Van der Burg had a bad week anyway. The judge dismissed the nuisance approach with the process availability location (pbl) in Ter Apel. There is no legal basis for the extent to which the freedom of asylum seekers is restricted in that location, the judge said. The pbl is temporarily closed. “The COA is considering an appeal. In the meantime, I am looking at how we can reopen the PBL in some form.” The PBL program may then need to be adjusted. “If it can’t be done the way it should be, then it should be done the way it can be done.”

He will come to Westerwolde a week from Monday to consult with deputy mayor Leendert Klaassen about other measures to combat nuisance and support Ter Apel. The possibilities are limited. Ter Apel’s great desire to spread nuisance perpetrators across the country is ‘extremely difficult’ given the lack of shelters, according to the State Secretary.

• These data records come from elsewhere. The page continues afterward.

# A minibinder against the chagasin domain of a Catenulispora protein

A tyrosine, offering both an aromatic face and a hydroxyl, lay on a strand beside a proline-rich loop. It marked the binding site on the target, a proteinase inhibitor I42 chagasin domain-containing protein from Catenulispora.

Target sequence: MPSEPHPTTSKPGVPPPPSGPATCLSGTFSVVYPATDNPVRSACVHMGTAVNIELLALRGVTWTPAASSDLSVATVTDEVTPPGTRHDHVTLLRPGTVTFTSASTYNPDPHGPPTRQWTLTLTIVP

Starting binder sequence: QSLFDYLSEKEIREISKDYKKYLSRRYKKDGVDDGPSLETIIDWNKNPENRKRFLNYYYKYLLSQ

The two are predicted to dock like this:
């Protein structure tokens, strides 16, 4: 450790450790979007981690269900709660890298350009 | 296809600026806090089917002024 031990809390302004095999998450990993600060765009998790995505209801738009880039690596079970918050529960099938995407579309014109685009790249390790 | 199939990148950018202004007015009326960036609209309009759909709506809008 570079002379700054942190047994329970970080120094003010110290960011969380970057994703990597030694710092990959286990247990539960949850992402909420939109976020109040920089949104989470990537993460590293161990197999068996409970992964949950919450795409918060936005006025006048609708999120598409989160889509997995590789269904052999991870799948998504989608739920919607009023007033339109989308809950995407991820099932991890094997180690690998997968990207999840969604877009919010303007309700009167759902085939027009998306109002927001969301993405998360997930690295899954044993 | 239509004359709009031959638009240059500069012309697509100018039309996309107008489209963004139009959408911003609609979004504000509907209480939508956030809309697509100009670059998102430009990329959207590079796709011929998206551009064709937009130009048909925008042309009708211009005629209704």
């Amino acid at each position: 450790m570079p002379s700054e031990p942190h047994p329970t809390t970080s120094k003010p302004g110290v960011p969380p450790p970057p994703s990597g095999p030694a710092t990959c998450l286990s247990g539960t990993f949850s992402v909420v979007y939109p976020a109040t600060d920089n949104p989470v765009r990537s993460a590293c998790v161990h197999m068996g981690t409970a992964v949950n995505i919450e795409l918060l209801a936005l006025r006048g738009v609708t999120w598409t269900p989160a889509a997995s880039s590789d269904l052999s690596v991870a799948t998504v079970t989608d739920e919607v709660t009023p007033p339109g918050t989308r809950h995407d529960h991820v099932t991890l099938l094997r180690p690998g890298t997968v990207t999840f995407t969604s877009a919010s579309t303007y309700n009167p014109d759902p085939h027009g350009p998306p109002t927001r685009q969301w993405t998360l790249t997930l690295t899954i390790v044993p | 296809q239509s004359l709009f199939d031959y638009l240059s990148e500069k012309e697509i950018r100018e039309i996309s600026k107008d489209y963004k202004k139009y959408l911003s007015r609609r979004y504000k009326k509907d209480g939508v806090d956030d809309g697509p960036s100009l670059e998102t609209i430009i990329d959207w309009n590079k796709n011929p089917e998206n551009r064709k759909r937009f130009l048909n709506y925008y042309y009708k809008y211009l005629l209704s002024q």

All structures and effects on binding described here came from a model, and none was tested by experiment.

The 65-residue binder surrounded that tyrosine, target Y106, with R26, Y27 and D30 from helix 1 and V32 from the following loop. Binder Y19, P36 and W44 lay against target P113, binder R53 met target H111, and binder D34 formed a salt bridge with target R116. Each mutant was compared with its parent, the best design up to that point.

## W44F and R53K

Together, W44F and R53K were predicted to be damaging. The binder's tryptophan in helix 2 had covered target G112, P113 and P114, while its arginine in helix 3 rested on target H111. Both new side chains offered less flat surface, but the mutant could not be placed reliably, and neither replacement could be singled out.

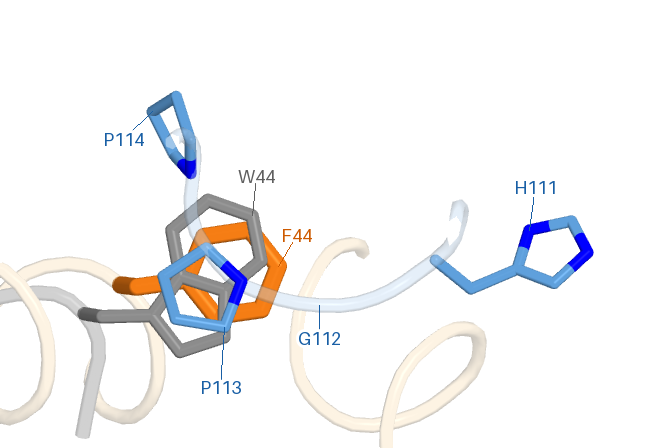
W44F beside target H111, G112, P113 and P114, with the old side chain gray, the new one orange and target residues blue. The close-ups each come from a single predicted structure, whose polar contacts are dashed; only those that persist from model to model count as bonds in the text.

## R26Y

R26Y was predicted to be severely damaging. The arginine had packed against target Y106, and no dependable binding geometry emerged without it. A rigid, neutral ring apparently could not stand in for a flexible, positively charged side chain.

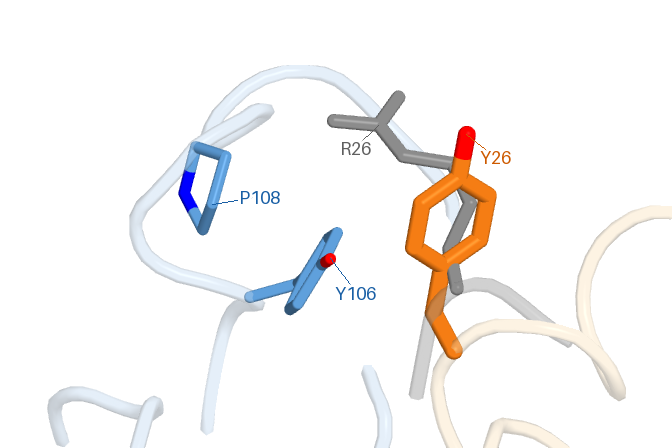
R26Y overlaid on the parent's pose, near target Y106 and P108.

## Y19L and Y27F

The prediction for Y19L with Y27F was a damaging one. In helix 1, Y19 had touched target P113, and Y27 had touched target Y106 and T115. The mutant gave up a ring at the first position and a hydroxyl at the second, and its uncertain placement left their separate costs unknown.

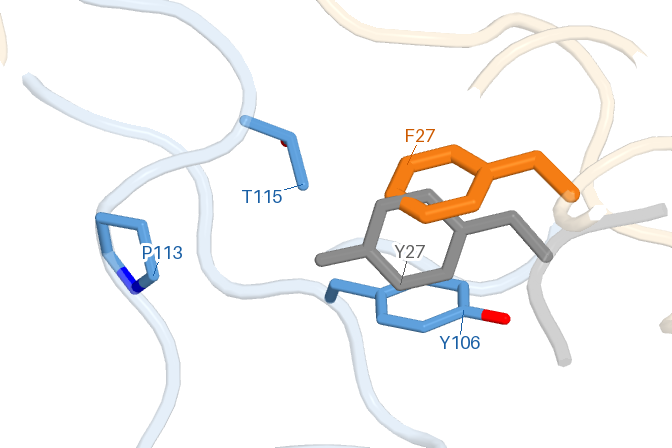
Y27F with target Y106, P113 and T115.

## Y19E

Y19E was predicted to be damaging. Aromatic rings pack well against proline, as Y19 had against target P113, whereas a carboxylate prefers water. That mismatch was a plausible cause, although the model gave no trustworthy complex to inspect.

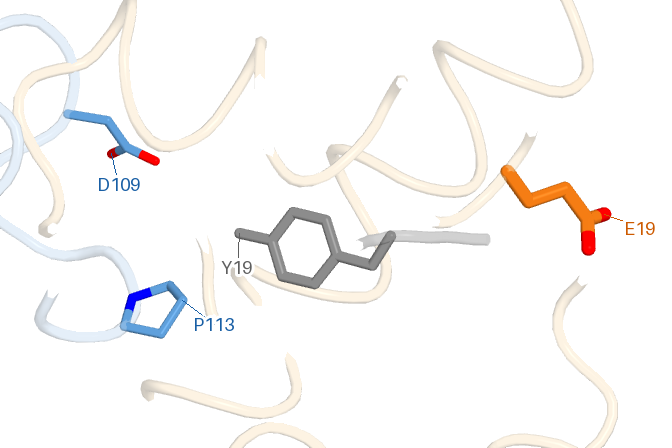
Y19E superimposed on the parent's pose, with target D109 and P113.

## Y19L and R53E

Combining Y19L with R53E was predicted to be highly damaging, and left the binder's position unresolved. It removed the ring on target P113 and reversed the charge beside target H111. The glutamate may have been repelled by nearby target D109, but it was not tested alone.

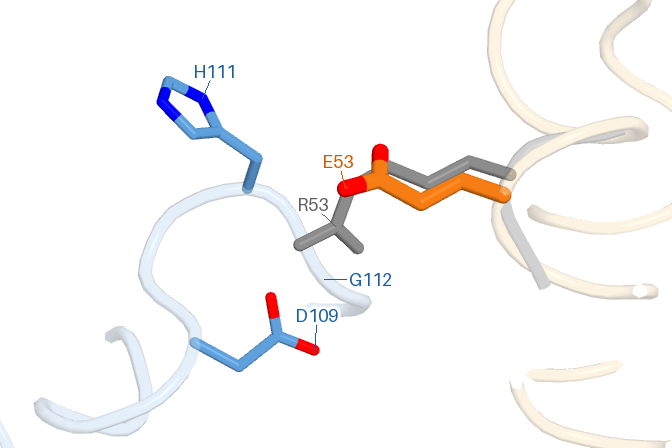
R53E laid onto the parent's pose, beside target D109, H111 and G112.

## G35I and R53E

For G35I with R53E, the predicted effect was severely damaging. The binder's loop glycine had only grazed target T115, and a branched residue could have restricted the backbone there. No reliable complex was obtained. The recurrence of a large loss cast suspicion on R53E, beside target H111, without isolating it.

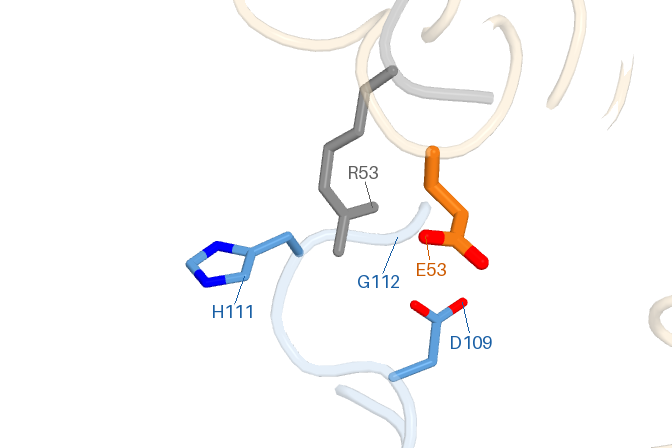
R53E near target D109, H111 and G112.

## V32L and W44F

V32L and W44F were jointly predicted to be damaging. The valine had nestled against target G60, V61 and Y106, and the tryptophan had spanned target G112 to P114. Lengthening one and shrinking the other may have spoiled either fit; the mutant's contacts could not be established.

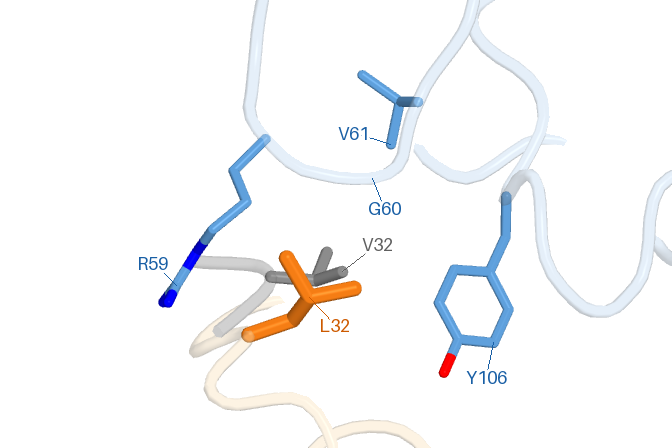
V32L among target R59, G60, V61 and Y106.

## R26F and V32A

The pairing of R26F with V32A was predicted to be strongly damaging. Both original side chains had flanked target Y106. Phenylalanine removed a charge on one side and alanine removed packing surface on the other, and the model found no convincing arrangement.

Blood from under the nails

The State Secretary is at least as grumpy about the award of compensation to an Iraqi who caused serious nuisance and was placed in isolation in the enforcement and supervision location (htl) in Hoogeveen. “These are people who pull the blood from under the nails of COA employees. People in regular asylum seekers’ centers misbehave so much that they are taken to the HTL and there they misbehave so much that they are put aside. Of course we will appeal here.”

The State Secretary is hitting walls. The injustice of people who abuse the system and terrorize COA employees, local residents and other asylum seekers makes him furious. Or as he puts it: “I am quite passionate about this.” But when he tries to fight injustice, pushing the boundaries of the law, he is pushed back by the legal system itself.

The House does criticize his approach. While GroenLinks-PvdA accuses him of making a constitutional mess and thus not helping the residents of Ter Apel, Forum for Democracy calls on him to simply terminate all those international treaties. But the passion with which Van der Burg expresses his anger about bad apples that frustrate the asylum system evokes respect from left to right.

“I enjoyed the State Secretary,” says Mona Keijzer (BBB).